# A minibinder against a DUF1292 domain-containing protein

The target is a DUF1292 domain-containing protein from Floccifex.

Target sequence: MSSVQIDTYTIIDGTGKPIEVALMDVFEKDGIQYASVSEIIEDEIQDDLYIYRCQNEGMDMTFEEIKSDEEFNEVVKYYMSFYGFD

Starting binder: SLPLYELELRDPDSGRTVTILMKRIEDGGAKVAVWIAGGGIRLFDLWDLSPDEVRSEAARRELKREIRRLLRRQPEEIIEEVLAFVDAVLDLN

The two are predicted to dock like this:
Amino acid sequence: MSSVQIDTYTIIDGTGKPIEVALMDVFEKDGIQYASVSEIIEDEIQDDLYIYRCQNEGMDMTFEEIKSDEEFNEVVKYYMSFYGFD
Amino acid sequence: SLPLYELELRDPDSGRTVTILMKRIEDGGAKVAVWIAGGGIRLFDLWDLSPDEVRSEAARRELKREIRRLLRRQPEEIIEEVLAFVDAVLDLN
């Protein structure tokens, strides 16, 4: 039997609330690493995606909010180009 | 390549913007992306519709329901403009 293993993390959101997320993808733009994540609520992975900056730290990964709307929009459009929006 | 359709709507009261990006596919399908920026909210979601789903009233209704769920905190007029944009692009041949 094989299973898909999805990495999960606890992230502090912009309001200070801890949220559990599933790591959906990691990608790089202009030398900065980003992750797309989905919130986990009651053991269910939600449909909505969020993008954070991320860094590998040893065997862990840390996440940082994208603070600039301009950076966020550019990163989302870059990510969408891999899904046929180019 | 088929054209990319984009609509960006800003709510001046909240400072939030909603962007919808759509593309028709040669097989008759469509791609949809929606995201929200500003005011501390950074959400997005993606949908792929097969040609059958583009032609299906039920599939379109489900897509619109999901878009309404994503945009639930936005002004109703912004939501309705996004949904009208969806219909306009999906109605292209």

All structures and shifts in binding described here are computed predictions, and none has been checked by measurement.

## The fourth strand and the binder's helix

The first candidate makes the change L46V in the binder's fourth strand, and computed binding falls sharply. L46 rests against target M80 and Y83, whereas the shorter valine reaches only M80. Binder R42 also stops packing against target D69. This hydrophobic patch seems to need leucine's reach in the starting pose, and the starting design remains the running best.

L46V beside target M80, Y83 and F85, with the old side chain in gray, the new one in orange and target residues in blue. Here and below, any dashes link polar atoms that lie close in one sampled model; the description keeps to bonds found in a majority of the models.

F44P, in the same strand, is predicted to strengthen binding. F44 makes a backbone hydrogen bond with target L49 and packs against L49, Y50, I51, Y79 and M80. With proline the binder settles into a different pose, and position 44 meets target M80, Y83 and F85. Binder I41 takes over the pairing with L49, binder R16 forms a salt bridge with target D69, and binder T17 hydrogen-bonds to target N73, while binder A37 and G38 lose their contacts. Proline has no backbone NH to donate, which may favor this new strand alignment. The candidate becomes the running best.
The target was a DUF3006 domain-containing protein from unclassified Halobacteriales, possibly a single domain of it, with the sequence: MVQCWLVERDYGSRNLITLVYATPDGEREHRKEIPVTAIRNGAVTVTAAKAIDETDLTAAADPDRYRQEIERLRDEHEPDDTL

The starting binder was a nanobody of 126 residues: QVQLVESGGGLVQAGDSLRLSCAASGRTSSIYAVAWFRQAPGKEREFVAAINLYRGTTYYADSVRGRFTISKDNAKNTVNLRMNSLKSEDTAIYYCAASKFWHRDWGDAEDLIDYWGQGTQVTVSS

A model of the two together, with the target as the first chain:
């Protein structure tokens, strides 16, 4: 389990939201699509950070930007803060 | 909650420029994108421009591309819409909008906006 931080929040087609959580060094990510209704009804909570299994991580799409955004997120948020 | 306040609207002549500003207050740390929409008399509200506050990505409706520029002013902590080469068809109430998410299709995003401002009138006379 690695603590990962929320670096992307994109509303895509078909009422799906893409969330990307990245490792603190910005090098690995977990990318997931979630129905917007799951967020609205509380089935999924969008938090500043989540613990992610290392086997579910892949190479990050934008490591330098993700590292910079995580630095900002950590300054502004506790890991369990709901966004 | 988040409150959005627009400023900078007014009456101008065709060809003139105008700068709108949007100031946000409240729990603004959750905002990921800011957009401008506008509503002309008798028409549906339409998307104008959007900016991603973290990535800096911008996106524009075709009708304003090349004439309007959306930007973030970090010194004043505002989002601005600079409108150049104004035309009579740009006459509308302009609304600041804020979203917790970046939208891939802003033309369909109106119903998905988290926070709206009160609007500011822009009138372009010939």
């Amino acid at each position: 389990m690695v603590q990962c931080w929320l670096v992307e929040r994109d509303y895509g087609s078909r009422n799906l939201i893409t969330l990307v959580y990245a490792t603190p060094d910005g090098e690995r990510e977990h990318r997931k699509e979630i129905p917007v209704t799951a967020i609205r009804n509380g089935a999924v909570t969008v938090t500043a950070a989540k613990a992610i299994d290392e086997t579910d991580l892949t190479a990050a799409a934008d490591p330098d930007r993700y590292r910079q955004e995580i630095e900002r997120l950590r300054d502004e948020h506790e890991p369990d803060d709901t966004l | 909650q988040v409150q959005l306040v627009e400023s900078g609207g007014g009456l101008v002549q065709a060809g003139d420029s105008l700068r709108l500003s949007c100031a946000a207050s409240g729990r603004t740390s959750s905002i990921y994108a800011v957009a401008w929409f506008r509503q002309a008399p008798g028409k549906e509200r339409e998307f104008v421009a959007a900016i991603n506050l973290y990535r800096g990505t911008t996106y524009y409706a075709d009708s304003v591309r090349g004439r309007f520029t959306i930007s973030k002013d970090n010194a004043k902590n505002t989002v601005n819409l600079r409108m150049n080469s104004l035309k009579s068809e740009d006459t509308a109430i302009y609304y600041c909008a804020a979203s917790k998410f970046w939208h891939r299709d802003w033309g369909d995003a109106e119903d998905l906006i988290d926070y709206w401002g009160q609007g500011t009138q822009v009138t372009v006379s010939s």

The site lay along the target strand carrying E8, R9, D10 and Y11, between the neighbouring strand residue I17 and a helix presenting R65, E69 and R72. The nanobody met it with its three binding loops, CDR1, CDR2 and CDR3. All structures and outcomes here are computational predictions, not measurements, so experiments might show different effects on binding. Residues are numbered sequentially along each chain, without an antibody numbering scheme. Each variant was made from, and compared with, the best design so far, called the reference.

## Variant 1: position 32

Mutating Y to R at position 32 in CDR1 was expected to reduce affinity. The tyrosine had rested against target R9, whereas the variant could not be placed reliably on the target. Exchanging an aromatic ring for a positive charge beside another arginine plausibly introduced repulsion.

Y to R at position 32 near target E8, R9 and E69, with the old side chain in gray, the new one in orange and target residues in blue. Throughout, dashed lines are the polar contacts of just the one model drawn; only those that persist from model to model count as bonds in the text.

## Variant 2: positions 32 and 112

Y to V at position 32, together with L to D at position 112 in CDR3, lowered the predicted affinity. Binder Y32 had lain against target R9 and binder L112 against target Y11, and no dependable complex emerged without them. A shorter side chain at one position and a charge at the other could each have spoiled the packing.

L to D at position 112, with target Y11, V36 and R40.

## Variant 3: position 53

[Action item]
Search the material above for the word "MSSVQIDTYTIIDGTGKPIEVALMDVFEKDGIQYASVSEIIEDEIQDDLYIYRCQNEGMDMTFEEIKSDEEFNEVVKYYMSFYGFD", then copy out each line that has it.

[Reply]
Target sequence: MSSVQIDTYTIIDGTGKPIEVALMDVFEKDGIQYASVSEIIEDEIQDDLYIYRCQNEGMDMTFEEIKSDEEFNEVVKYYMSFYGFD
Amino acid sequence: MSSVQIDTYTIIDGTGKPIEVALMDVFEKDGIQYASVSEIIEDEIQDDLYIYRCQNEGMDMTFEEIKSDEEFNEVVKYYMSFYGFD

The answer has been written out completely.